她走進房間的時候,便感覺到氣氛不對,幾個小丫頭拼命低著頭,除了行禮,連眼神都不敢給自己。
等她剛剛站穩,龍軒的聲音已經響了起來︰「都下去。」
那威嚴而有壓迫感的聲音,讓一眾丫鬟更是像受了驚嚇的小鳥,飛的很是利落。輕音站著也是為難。
龍軒對著她也是怒目以示︰「怎麼,換主子了,朕都使喚不動了。」
輕音覺得自己的心髒都被他爭到了,而洛凰也是感覺到一絲絲威壓向著輕音飛速而去。
她對著她說道︰「你先下去。」
輕音看了她一眼,看見娘娘對著自己笑了笑,才低著頭退了下去。應該沒事的,她心里不住祈禱著。

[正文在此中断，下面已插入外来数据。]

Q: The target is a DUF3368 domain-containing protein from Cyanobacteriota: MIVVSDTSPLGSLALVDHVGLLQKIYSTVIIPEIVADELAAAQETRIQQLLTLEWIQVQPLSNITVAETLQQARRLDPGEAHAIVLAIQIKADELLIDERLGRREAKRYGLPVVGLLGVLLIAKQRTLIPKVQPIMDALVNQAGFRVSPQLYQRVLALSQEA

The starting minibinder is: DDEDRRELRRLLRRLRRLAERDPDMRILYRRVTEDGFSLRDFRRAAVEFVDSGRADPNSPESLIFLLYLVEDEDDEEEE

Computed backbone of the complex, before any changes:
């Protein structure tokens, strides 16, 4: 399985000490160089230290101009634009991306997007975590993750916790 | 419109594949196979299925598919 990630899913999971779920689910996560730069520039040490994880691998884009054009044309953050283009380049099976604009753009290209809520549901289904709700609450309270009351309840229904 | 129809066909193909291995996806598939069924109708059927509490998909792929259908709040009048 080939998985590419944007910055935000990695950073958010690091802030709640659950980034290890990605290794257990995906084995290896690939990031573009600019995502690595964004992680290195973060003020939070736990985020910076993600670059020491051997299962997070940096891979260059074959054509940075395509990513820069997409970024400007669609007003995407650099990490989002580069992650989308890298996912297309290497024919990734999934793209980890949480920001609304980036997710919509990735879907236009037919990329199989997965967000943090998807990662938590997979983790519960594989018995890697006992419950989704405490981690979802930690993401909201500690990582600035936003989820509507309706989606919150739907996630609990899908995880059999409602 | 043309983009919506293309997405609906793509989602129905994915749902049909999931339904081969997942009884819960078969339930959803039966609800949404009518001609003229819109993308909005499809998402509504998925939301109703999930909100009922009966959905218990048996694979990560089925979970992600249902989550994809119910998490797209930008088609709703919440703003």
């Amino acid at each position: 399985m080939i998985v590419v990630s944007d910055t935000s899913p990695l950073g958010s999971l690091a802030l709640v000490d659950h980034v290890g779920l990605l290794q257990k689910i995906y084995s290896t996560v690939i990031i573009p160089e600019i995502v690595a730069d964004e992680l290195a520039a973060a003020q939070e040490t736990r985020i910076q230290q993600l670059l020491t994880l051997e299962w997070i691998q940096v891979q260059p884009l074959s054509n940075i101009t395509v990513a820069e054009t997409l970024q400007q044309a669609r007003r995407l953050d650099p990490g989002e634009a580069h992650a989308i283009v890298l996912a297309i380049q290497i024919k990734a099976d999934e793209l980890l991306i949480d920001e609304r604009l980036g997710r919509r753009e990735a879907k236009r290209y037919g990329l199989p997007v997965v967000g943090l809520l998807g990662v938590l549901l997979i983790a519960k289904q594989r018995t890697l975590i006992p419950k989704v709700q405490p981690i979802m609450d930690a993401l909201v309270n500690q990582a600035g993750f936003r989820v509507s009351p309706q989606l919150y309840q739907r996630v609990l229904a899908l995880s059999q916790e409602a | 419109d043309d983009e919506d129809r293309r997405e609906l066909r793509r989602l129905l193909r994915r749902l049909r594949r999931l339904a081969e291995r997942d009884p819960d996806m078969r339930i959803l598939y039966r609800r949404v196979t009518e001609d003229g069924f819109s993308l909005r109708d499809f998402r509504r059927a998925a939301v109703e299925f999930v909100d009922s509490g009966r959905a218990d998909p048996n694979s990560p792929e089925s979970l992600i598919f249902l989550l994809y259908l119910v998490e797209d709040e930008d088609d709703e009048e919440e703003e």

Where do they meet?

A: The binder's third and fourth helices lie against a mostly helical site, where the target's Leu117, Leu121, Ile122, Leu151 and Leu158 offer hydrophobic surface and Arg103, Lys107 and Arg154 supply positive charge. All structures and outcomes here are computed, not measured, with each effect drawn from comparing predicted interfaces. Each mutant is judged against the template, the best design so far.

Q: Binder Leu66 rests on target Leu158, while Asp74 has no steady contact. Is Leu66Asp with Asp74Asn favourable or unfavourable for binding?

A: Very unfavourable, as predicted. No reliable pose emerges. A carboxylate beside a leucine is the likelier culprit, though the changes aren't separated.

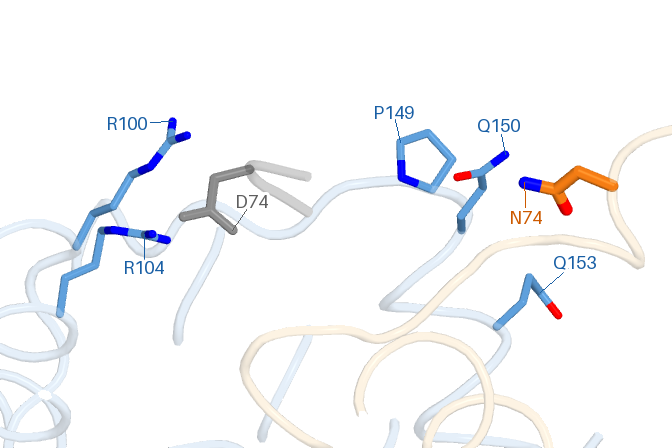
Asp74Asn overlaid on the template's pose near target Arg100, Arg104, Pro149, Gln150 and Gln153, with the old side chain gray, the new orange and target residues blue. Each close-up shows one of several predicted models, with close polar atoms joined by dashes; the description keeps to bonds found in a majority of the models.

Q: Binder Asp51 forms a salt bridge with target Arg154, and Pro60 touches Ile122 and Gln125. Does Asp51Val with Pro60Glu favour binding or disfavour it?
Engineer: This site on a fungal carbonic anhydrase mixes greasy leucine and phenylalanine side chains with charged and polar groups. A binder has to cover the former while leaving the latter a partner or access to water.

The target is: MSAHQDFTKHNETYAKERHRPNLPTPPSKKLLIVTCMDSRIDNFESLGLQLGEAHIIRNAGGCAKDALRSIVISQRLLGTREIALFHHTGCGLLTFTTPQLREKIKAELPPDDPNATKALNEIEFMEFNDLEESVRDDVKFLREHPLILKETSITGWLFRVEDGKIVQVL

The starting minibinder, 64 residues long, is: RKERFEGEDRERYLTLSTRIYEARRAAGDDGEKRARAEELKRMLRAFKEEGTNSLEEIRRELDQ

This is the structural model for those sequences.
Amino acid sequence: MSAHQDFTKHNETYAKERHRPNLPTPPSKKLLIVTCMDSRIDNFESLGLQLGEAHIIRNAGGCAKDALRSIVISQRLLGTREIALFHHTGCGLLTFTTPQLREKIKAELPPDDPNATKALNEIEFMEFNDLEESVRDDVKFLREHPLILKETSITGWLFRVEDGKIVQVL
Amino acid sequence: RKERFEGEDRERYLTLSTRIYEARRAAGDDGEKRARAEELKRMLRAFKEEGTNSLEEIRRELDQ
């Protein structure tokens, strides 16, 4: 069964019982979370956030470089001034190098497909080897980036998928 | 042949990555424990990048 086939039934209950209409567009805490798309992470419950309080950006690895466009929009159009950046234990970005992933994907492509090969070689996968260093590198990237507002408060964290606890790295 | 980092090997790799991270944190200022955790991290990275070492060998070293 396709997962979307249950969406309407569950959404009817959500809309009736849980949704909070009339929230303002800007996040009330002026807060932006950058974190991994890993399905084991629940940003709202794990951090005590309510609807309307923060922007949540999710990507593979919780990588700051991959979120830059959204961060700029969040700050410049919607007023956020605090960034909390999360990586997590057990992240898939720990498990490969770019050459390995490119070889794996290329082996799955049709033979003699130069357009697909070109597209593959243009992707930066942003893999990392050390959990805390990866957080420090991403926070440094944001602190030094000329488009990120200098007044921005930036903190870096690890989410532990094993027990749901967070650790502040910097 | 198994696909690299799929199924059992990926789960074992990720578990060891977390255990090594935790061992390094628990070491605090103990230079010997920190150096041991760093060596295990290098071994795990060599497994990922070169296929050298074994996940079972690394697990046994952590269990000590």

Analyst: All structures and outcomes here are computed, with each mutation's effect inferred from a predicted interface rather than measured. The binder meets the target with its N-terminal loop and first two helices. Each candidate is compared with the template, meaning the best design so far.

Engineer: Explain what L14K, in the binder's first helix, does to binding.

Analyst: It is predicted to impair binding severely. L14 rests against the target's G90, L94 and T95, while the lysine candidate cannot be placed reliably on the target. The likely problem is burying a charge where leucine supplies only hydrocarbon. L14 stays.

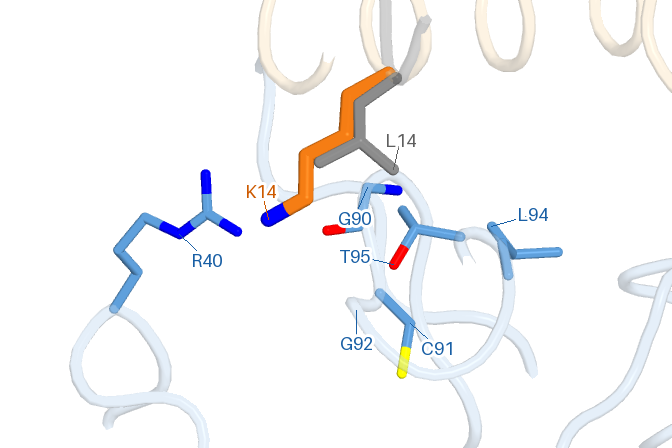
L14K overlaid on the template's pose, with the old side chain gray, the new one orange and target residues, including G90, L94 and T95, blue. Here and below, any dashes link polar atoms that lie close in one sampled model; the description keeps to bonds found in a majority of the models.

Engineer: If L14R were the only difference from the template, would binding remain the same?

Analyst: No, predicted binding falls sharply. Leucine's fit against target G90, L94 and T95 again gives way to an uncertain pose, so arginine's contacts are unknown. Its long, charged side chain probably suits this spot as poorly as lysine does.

等整個屋子安靜下來的時候,她才走到他的面前︰「這黑著臉是想干什麼呢?」
那白皙的手指勾著他腰間的梅花烙子,眸色含情看著他,可是不知道為什麼那眉眼中的笑意,卻讓龍軒感覺到陣陣的心慌。
「看你挺高興的?」
「嗯」她輕輕回答,聲音里無限制的嬌媚。
龍軒剛準備伸過去手,踫觸他腰間亂動的手時。洛凰輕輕放開他腰間的梅花烙子,後退了幾步。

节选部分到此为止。